Armenien, Kasachstan, Usbekistan, Kirgisistan und die Türkei sollen 2022 fünfzigmal mehr Güter nach Russland exportiert haben, die kritisch für die russische Wirtschaft oder wichtig für die Militärindustrie sind, als sie 2019 an allgemeinen Gütern in alle Zielländer exportiert haben, sagt eine Studie des Münchner Ifo-Instituts. 51 Prozent der Güter, die wichtig für die russische Wirtschaft oder Militärindustrie seien, sollen aus der Volksrepublik China kommen.
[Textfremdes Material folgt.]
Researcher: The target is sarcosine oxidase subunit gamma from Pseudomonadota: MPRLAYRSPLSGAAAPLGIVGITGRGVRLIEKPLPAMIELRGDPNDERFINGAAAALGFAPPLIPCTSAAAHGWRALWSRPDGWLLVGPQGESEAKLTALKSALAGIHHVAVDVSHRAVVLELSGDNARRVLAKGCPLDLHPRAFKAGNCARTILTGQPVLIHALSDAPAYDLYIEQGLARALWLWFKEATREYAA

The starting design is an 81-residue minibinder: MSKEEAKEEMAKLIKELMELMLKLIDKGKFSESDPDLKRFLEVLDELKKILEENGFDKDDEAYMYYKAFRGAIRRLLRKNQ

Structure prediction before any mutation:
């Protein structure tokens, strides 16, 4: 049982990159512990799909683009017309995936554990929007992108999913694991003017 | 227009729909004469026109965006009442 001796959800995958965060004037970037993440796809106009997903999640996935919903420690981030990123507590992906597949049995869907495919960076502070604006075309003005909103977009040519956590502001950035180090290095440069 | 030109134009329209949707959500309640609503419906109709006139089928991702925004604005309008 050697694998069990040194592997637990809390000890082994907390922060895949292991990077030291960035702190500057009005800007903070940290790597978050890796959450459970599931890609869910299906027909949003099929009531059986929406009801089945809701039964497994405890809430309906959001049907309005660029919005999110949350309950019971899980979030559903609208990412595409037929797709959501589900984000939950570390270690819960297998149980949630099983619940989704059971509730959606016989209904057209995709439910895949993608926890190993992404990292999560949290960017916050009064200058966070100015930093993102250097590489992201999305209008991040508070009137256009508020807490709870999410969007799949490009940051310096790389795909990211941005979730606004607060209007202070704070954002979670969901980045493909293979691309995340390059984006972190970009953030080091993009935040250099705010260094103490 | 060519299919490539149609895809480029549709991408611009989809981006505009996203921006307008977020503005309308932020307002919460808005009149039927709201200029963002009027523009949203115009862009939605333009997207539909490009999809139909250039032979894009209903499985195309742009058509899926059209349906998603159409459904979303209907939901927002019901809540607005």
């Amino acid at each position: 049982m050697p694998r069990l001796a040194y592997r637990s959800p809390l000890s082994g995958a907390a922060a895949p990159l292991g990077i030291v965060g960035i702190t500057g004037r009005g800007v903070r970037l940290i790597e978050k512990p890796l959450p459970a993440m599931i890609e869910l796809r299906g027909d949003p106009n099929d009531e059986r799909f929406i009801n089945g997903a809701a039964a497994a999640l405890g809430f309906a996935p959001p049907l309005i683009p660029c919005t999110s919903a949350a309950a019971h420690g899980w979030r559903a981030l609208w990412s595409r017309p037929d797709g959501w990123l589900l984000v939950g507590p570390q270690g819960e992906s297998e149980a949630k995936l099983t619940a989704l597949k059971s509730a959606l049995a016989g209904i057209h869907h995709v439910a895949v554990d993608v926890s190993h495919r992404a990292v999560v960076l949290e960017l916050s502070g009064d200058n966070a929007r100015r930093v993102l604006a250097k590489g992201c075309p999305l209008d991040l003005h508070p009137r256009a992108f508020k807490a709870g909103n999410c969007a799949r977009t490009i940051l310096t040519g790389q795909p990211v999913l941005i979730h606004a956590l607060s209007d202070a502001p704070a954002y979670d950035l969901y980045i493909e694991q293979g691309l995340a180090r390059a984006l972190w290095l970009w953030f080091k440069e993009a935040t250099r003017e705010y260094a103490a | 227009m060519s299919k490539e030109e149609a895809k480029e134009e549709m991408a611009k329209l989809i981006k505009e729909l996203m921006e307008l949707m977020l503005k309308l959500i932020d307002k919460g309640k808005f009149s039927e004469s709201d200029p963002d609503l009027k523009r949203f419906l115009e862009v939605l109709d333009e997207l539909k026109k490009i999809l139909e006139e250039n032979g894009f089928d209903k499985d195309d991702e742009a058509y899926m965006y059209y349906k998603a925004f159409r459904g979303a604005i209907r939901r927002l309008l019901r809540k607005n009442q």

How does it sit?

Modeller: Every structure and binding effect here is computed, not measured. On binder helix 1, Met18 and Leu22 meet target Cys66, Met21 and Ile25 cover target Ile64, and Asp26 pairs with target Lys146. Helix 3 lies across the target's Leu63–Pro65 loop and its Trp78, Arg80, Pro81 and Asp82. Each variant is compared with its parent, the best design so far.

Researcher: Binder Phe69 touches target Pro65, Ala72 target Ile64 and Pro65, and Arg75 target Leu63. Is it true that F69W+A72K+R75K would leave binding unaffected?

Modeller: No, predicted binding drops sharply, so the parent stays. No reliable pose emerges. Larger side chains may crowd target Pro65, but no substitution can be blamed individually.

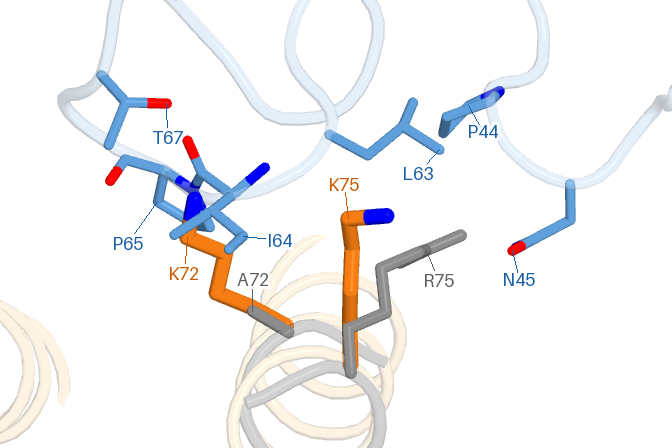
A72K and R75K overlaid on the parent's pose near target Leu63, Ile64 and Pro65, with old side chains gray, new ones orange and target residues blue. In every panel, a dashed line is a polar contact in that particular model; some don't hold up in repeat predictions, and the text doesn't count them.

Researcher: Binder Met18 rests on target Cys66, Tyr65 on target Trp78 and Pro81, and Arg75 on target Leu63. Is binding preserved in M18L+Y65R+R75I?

Wahrscheinlich sei, dass der Handel mit Russland in den kommenden Monaten weiter zurückgeht. Die türkische Regierung setzt damit auch ein politisches Zeichen Richtung Westen, war die Beziehung zwischen Präsident Recep Tayyip Erdoğan und Biden doch stets eher unterkühlt.
Schwenk Richtung Westen?
Zuletzt sorgte die Zusage amerikanischer F-16-Kampfjets im Gegenzug für ein Ende der türkischen Blockade von Schwedens NATO-Beitritt für eine Annäherung. Die Türkei ist um ein ausgewogenes Verhältnis zu ihren westlichen Verbündeten bemüht, wird aber die Balance zu Russland halten. Ankara ist etwa extrem von russischer Energie abhängig. Seit Monaten gibt es Gerüchte über einen Besuch Wladimir Putins in Ankara; der russische Außenminister Sergei Lawrow könnte am Wochenende am Diplomatischen Forum in Antalya teilnehmen.
Gebeutelte Wirtschaft
Der Stopp des regen Handels mit Russland bedeutet für die bereits stark angeschlagenen türkischen Wirtschaft – die Lira liegt auf einem Rekordtief, die horrende Inflation bei über 60 Prozent – jedoch einen Dämpfer. Auslandsinvestoren sind abgeschreckt: Die Direktinvestitionen gingen 2023 um fast ein Drittel zurück. Dass sich die Lage bis Ende des Jahres wirklich verbessert, wie Erdoğan bei einer Wahlkampfveranstaltung am Dienstag versprach, ist unwahrscheinlich. Auch weil andere Nationen derzeit kaum die Produktivität der Türkei ankurbeln. "Deutschland zum Beispiel ist der wichtigste bilaterale Handelspartner der Türkei. Stockt dort die Nachfrage, wie es im Moment der Fall ist, steht auch die türkische Wirtschaft still", so Gökten.